I'm also really loving and appreciating Sundays. The one day a week that Reid is guaranteed not to work. We always get up early (thanks Isaac), Reid and I have a coffee while Isaac has a snack, usually a yoghurt or a muesli bar "mah bar!" (I buy Kez's Free and Naked brand which he loves). We watch some nursery rhymes together depending on our energy levels and then I normally make banana pancakes, or Reid makes eggs on toast. We play outside and drink more coffee, then Reid and I spend some time together (even if it's technically doing our own thing) which Isaac snoozes. We have the whole day together as a family and it's just so lovely. We have time to eat all our meals together, time to play and read and cuddle. It's the best.

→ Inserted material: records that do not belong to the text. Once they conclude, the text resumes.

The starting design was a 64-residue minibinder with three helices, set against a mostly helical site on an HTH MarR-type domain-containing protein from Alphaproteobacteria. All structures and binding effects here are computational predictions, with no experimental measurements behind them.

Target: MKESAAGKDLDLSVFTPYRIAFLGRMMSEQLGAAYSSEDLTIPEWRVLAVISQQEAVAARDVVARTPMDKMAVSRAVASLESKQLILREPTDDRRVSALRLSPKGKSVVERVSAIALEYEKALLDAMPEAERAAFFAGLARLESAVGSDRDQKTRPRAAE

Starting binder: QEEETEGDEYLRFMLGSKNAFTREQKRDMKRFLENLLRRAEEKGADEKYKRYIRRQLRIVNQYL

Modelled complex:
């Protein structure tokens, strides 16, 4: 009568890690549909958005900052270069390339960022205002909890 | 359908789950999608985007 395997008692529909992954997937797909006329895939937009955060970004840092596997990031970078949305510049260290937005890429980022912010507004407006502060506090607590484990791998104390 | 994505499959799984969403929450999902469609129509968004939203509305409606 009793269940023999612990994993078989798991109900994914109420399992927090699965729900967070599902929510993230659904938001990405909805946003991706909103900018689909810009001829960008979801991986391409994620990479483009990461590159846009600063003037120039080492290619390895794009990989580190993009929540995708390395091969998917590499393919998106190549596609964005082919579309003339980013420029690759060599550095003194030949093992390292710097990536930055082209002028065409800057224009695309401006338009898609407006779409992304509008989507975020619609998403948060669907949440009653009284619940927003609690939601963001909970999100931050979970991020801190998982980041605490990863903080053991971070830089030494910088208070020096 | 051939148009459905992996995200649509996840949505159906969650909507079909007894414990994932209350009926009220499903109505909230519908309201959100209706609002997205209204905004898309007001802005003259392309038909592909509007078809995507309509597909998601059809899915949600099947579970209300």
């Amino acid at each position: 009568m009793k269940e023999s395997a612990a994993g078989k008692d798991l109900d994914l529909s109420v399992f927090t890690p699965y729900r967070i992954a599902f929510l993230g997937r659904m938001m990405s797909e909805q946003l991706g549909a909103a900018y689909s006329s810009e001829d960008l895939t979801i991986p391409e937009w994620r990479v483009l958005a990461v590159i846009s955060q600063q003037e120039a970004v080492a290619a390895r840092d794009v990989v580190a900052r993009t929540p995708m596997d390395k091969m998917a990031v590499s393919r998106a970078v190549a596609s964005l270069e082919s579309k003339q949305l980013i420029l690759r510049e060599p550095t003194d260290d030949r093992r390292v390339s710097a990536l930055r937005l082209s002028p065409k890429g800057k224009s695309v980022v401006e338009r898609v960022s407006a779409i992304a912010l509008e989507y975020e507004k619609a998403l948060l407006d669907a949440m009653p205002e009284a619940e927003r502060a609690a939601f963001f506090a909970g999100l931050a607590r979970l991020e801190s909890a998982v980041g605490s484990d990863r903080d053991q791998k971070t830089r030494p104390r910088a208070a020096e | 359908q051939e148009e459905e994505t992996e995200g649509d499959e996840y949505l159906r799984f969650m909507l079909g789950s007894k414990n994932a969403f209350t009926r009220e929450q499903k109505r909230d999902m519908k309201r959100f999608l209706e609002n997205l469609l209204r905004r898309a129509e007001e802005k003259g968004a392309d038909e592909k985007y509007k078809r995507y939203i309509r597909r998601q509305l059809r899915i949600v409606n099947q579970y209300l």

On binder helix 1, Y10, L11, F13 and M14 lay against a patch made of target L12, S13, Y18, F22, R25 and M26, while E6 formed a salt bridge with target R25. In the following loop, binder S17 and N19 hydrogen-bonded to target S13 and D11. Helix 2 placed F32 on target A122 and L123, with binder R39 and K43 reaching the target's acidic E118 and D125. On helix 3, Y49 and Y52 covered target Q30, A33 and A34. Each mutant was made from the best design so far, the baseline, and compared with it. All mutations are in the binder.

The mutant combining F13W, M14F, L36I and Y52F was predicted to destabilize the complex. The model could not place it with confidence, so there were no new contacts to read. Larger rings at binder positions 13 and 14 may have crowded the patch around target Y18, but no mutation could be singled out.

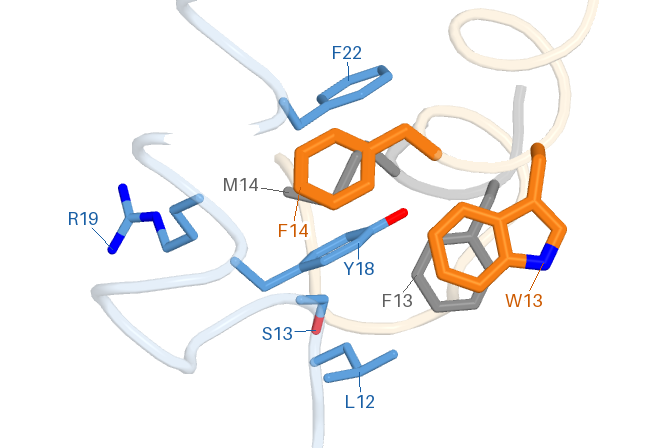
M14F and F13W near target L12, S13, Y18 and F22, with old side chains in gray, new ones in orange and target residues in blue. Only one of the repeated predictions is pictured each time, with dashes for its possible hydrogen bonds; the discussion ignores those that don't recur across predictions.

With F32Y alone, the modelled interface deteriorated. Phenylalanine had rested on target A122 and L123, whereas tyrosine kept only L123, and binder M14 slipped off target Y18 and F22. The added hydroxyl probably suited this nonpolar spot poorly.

PLAYING: Outside! It is so nice to be able to go outside and not freeze and have to come in after a quick play which almost always ended in a toddler meltdown. Isaac and I now spend big chunks of the day outside. We bought him a $13 sandpit (those classic clam shaped ones) and we build sandcastles, and hide our hands under the sand, Isaac giggling like mad when I uncover his fingers one by one. We fill up the other side of the sandpit with water if it's warm enough and that is the best fun ever; splashing and playing with paintbrushes and bowls and old steamer saucepans that make it "rain" on Isaac's head. He is obsessed with our broom and will quite happily push that around for 20 minutes or so, pretending to clean and usually making any mess worse as kids do.
FEELING: Content. Sure, there are tough moments where I still feel really crap and tired and like the most useless person in the world - but I know that's largely my anxiety talking. These days I am enjoying most things. I am enjoying work, being productive and earning money again. I am enjoying my days at home, including Isaac in chores and spending hours just playing and seeing him get so much joy from that. I don't beat myself up for sitting down while he naps anymore, as long as any big things I need to do are out of the way. I write lists and I prep meals and I do a million loads of washing - and it all makes me really happy. I feel less frazzled and more in control. I still feel restricted in certain ways because my mental health still runs the show some of the time, but as silly as it might sound, I finally feel more free.